> [Exercise prompt]: What is the number of lines in the entries that contain the word "probably"? Reply with that number only.

=== Entries supplied ===

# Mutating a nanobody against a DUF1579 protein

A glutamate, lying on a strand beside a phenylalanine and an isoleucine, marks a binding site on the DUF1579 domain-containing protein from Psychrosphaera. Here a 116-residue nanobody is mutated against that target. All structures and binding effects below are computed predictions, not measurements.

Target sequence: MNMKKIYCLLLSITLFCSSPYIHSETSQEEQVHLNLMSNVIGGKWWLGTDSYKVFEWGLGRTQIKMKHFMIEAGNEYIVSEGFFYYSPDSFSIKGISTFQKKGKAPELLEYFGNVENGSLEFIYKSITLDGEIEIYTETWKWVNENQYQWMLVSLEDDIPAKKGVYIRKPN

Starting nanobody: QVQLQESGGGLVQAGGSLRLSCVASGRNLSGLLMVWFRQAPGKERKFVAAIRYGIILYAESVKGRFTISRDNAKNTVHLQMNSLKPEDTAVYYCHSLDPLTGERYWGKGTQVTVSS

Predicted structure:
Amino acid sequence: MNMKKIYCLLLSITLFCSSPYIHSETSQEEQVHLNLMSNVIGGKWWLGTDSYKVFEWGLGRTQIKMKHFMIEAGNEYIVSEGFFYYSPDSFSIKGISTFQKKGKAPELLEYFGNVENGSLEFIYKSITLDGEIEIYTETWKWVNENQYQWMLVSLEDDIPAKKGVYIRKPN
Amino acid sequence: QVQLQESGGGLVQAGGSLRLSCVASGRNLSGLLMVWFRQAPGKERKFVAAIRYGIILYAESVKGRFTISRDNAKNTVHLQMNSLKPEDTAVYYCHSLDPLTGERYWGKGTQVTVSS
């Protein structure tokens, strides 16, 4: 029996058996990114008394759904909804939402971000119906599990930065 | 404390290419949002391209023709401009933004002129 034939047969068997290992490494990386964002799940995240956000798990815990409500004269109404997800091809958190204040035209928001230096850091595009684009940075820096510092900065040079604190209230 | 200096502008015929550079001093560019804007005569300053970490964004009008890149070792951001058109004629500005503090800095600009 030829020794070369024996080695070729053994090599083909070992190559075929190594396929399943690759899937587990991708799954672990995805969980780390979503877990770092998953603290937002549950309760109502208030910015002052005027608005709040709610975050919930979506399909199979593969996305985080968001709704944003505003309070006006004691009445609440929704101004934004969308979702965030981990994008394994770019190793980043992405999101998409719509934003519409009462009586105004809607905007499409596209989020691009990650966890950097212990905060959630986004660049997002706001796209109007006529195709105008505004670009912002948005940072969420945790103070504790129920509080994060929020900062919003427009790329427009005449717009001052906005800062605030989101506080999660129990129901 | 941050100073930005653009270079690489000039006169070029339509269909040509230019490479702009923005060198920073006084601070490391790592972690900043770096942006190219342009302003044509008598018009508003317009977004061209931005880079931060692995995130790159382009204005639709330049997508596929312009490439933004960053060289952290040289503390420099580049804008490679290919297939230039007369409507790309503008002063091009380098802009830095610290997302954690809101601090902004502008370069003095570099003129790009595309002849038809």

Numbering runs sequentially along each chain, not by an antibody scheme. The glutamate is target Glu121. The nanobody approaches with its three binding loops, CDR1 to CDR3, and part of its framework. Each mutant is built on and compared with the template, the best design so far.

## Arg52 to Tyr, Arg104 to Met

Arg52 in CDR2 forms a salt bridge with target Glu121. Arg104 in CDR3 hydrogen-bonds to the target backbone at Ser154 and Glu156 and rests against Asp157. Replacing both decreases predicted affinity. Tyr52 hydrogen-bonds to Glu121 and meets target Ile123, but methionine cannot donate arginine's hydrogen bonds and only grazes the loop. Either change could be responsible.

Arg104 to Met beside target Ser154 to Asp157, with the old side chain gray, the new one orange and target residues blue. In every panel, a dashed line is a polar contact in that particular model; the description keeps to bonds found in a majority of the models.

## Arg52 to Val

===
=== Entries supplied ===

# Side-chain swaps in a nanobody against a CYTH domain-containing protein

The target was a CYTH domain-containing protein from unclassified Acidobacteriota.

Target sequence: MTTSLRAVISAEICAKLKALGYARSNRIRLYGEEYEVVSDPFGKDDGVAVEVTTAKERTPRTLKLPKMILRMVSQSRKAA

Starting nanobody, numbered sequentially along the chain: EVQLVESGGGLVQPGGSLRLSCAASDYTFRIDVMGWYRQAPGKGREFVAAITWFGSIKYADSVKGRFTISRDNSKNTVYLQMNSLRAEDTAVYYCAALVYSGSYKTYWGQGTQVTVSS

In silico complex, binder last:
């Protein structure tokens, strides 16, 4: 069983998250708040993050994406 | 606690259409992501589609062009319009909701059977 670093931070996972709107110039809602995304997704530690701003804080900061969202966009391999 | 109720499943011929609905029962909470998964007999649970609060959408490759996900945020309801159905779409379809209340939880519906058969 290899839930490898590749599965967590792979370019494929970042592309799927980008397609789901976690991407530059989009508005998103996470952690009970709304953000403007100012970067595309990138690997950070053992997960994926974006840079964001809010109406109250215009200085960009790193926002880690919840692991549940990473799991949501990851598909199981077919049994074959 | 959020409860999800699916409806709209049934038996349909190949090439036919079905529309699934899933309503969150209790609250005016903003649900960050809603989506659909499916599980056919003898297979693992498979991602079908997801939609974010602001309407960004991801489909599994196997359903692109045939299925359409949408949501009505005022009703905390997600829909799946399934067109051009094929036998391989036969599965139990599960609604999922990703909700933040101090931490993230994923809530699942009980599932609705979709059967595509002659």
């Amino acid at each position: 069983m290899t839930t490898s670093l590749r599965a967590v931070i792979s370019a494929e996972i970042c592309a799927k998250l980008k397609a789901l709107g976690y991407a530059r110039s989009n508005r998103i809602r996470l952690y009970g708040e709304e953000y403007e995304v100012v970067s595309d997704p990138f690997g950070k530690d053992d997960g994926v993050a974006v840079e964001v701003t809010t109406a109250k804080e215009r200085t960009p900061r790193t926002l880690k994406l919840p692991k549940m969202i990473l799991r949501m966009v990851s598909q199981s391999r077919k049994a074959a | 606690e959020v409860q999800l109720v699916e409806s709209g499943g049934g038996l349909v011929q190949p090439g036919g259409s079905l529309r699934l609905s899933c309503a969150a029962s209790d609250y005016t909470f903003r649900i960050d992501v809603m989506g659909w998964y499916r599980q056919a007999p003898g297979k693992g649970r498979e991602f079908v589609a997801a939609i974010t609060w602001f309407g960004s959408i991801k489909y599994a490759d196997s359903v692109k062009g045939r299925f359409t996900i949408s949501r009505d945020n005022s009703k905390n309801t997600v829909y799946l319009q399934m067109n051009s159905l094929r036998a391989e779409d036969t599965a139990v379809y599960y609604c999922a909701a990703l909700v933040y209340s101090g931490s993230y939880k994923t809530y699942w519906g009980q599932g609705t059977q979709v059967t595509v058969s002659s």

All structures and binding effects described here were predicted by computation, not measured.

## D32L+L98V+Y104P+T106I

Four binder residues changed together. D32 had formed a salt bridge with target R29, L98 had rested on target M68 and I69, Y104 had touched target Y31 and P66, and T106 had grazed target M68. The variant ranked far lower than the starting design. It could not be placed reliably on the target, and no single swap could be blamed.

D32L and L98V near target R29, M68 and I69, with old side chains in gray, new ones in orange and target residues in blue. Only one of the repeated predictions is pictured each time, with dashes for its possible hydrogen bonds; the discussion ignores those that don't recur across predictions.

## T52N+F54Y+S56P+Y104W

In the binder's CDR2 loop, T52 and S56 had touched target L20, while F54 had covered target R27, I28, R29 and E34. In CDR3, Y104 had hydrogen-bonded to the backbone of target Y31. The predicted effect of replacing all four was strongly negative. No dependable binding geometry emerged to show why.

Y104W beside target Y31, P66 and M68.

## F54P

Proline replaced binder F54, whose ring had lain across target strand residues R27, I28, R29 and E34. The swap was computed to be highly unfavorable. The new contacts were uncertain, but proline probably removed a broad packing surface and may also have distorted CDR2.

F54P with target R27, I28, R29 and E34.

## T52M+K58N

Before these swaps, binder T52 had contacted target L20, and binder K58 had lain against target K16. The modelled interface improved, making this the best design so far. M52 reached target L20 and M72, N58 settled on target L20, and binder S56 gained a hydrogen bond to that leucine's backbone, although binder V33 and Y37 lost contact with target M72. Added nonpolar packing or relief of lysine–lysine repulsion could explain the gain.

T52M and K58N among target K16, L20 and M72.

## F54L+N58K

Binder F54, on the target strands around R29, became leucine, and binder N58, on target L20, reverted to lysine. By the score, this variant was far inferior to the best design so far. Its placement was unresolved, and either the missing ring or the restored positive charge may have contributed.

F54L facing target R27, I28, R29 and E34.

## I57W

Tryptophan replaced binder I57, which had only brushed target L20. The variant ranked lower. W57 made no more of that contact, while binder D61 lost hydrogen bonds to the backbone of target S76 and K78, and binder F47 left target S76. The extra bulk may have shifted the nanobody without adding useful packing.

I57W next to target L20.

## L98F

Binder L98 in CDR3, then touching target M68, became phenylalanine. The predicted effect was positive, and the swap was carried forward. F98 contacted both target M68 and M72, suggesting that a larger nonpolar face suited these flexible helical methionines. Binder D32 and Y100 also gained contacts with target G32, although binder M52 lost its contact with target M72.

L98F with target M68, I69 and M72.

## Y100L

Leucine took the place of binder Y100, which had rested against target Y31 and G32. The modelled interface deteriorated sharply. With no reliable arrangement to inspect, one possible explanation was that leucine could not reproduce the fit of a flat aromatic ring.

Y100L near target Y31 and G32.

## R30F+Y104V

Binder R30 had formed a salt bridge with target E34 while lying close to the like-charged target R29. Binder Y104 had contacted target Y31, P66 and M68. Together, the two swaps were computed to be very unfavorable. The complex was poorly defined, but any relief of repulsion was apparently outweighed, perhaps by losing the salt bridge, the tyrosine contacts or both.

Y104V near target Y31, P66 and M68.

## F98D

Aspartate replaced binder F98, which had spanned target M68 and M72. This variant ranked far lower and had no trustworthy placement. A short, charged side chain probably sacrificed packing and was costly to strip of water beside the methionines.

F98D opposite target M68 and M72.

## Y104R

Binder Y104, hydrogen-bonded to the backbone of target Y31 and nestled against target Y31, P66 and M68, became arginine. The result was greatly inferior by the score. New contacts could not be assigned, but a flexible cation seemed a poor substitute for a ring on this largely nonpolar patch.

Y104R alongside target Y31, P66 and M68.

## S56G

===

> [The answer]: 2